March 24 - USA - The Exxon Valdez hit rocks in Prince William Sound spilling some 240,000 barrels of crude oil onto Alaskan shores.

December 19 - MOROCCO - After explosions and a fire Iranian tanker Kharg-5 was abandoned spilling 70,000 tonnes of crude oil, endangering the coast and oyster beds at Oualidia.


February 7 - USA - The tanker, American Trader, leaked 300,000 gallons of crude from a gash in the hull causing an oil slick 22 km long polluting Bosa Chica, one of southern California's
biggest nature reserves.


January 26 - KUWAIT - An estimated 240 million gallons of oil were spilled from terminals, tankers and oil wells during the final phase of the Iraqi invasion of Kuwait.

May 28 - ANGOLA/LIBERIA - A Liberian-registered supertanker, ABT Summer, leaked oil after an explosion off Angola causing an oil slick 17 nautical miles by three.
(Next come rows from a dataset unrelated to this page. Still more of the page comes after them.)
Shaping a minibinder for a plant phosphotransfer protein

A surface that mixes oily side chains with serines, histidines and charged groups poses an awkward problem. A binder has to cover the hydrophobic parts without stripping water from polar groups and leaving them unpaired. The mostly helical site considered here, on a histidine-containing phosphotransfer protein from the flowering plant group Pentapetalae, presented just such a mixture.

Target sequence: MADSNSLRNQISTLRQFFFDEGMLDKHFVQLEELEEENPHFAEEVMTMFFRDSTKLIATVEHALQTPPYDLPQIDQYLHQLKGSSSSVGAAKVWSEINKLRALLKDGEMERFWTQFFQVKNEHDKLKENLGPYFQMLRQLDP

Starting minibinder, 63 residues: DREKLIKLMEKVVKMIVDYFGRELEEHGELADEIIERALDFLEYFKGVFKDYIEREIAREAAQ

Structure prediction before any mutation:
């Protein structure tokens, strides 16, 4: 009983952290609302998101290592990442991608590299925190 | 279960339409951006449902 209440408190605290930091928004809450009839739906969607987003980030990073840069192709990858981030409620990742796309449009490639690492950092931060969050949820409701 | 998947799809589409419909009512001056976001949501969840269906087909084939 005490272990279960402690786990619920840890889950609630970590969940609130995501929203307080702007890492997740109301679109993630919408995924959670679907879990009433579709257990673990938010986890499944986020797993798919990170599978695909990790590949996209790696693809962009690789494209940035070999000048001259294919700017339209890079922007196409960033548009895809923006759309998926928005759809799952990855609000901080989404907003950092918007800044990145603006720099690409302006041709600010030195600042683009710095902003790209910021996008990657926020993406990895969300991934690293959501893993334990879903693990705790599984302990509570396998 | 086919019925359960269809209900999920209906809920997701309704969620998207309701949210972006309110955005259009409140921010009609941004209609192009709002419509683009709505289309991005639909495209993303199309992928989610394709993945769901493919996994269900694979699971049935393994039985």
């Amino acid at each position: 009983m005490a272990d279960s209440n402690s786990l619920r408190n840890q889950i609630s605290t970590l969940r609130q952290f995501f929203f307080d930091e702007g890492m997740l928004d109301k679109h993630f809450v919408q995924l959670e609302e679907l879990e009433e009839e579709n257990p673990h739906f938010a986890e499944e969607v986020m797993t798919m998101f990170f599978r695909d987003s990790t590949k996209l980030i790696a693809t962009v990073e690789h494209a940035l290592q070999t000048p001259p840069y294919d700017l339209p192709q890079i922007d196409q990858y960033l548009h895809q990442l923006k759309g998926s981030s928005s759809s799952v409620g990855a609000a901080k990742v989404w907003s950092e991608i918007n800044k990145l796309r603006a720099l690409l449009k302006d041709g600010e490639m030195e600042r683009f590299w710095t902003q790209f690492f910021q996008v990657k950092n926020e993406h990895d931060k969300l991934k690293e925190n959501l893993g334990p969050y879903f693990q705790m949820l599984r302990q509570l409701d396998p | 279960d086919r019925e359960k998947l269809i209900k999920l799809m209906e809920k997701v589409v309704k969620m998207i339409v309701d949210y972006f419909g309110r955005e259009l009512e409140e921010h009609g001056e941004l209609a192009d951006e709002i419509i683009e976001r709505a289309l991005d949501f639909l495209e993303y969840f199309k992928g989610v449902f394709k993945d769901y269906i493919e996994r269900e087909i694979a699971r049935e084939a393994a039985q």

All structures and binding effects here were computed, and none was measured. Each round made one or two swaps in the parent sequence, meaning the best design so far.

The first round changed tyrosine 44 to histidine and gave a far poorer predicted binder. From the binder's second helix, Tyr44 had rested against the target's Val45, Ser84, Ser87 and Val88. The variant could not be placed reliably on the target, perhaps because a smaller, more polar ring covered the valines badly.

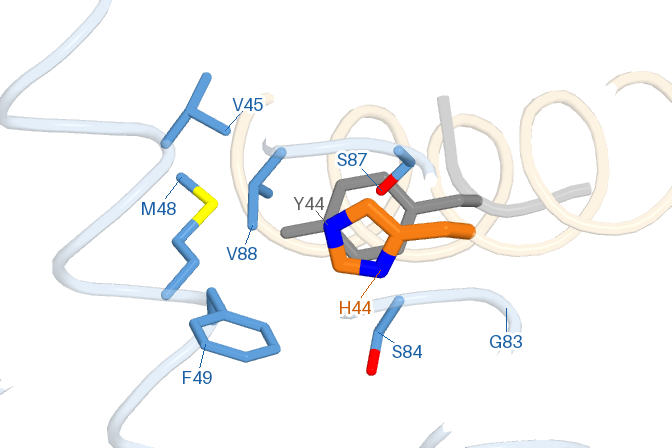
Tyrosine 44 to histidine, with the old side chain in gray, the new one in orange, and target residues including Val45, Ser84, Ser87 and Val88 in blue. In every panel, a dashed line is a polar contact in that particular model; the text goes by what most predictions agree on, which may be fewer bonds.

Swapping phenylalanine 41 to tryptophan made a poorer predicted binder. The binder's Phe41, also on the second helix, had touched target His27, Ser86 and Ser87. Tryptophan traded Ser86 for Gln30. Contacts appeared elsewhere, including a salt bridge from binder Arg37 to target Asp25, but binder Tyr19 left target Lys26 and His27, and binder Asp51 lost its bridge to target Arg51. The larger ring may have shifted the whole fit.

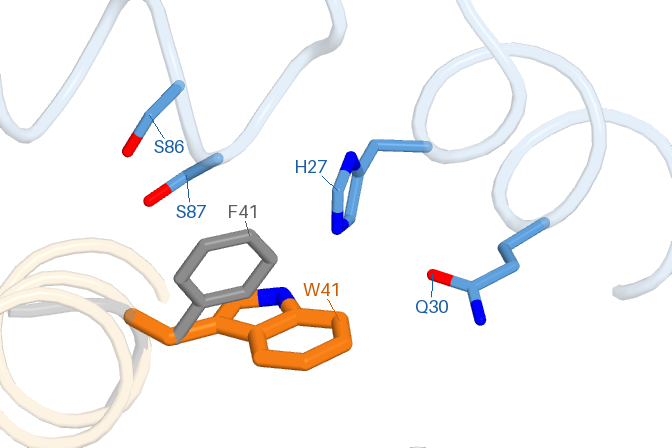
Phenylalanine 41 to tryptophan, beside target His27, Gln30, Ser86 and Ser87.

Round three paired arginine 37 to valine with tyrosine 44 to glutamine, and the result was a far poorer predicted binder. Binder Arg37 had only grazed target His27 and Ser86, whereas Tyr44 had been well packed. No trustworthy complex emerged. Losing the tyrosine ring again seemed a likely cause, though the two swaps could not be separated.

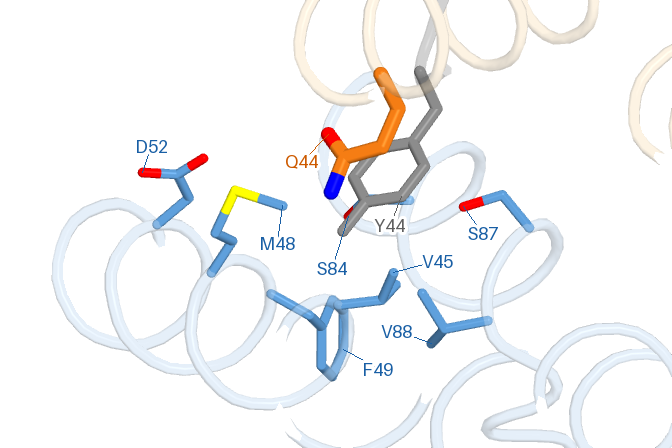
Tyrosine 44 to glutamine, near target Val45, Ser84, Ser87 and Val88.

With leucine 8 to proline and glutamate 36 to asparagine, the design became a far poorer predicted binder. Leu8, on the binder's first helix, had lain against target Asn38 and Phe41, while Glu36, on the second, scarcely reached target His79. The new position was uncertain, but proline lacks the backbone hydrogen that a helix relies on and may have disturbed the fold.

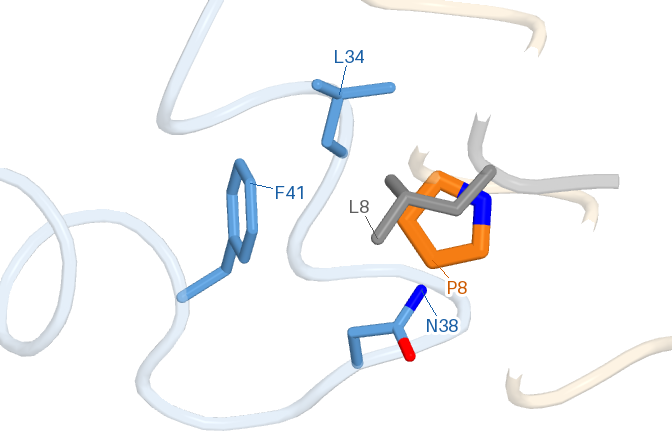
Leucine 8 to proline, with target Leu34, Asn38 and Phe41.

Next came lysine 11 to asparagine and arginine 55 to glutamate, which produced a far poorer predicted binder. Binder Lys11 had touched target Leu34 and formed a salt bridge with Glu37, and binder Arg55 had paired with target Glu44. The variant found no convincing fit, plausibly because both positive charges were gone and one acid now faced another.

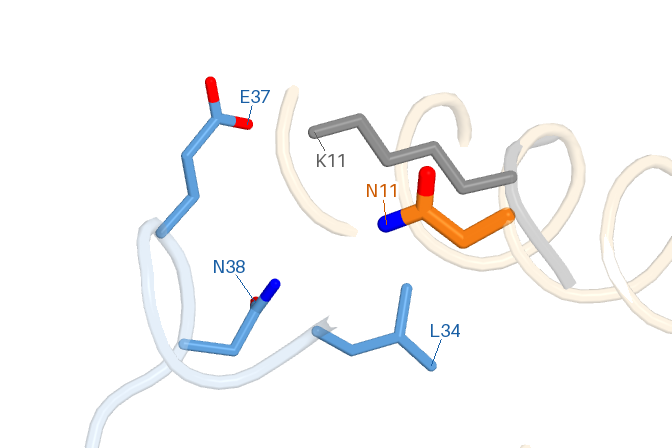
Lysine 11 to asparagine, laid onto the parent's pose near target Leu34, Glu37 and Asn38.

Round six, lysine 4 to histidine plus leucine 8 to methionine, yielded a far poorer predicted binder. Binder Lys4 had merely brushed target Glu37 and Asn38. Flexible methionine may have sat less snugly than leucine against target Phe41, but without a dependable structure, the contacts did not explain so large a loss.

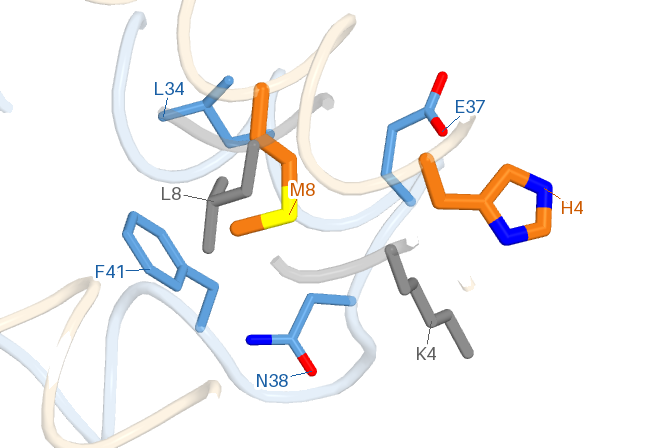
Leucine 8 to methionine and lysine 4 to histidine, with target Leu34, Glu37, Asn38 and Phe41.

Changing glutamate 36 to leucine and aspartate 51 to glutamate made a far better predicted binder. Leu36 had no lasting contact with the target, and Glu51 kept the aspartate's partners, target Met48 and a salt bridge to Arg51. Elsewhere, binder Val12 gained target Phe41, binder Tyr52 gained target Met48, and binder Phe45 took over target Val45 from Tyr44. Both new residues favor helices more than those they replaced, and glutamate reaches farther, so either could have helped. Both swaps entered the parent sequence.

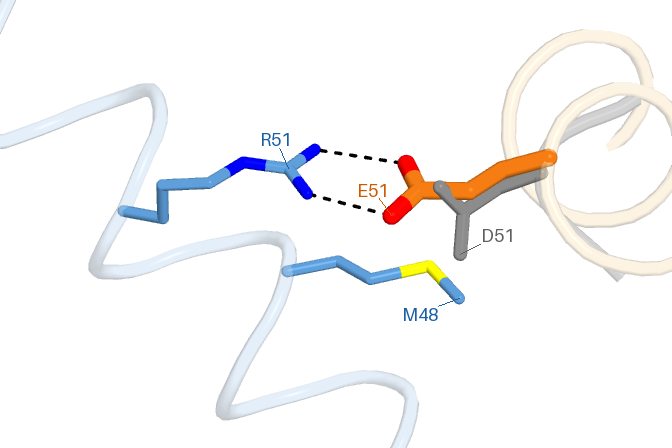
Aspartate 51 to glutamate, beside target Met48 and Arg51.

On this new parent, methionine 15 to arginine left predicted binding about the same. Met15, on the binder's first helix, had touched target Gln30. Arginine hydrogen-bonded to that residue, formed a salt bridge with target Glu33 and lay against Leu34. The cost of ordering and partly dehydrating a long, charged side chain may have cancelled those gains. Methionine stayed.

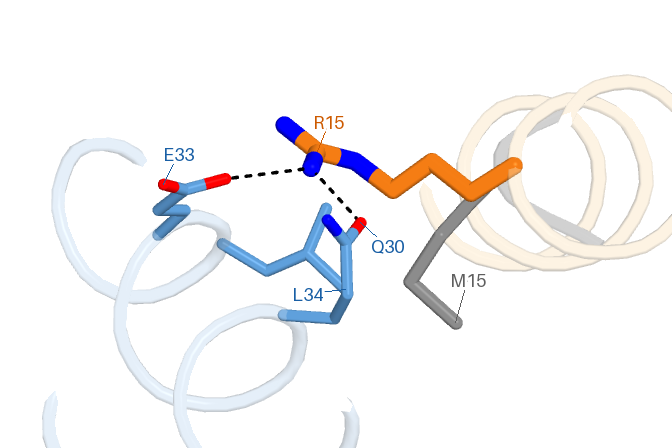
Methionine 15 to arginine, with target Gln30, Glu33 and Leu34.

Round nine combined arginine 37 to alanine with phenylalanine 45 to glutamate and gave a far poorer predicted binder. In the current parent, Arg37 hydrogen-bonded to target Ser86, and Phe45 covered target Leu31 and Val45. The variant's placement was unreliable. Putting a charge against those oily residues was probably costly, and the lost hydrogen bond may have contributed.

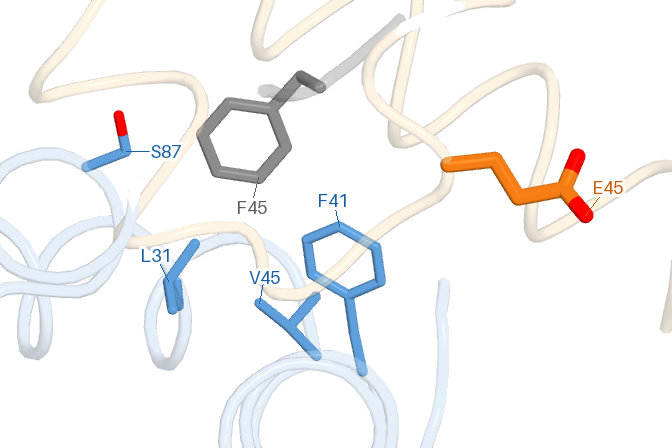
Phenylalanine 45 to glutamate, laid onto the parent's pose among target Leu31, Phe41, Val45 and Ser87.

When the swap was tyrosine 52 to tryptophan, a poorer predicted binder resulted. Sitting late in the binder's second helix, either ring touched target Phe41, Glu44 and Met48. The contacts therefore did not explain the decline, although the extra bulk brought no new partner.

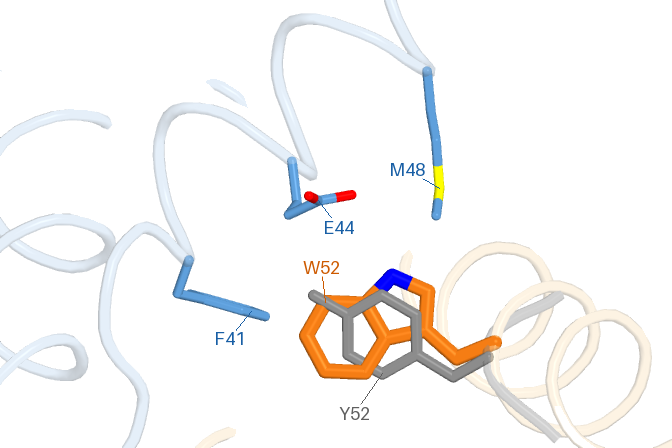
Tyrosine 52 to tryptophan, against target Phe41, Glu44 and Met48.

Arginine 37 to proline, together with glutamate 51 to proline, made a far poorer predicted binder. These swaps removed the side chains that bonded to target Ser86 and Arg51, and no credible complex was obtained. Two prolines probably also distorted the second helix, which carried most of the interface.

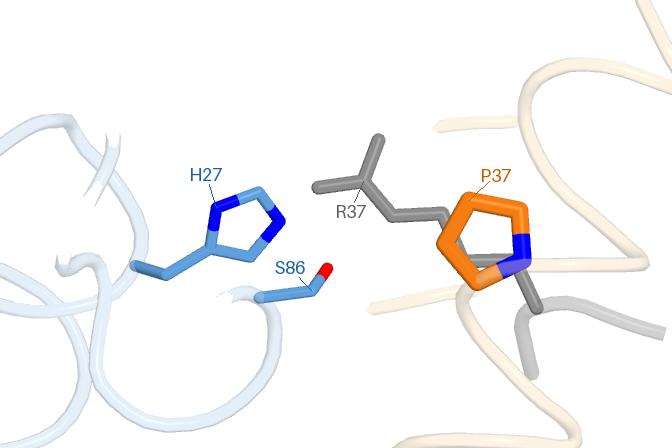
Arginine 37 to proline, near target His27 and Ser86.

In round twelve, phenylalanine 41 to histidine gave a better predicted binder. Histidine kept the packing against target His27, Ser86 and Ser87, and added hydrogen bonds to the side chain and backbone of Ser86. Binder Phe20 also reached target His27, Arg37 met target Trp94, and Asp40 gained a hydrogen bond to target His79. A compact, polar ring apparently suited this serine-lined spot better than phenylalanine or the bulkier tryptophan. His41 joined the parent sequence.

January 12 -- NIGERIA - 40,000 barrels of oil spilled from a ruptured pipeline to one of Mobil's terminals. Even though most of the oil had either evaporated or dispersed within the 10 days that followed, some communities in the politically-volatile region complained that fish had been poisoned by the spilled oil and fishing nets destroyed. The spill is considered the largest ever in Nigeria."
A History Of Oil Spills

posted on Jun, 17 2010 @ 03:05 PM

Originally posted by Haydn_17
I hope this shuts up all the people saying that the human race will become extinct due to this oil spill.

Are you serious? The Nigeria mess is not on the scale of the Gulf Spill.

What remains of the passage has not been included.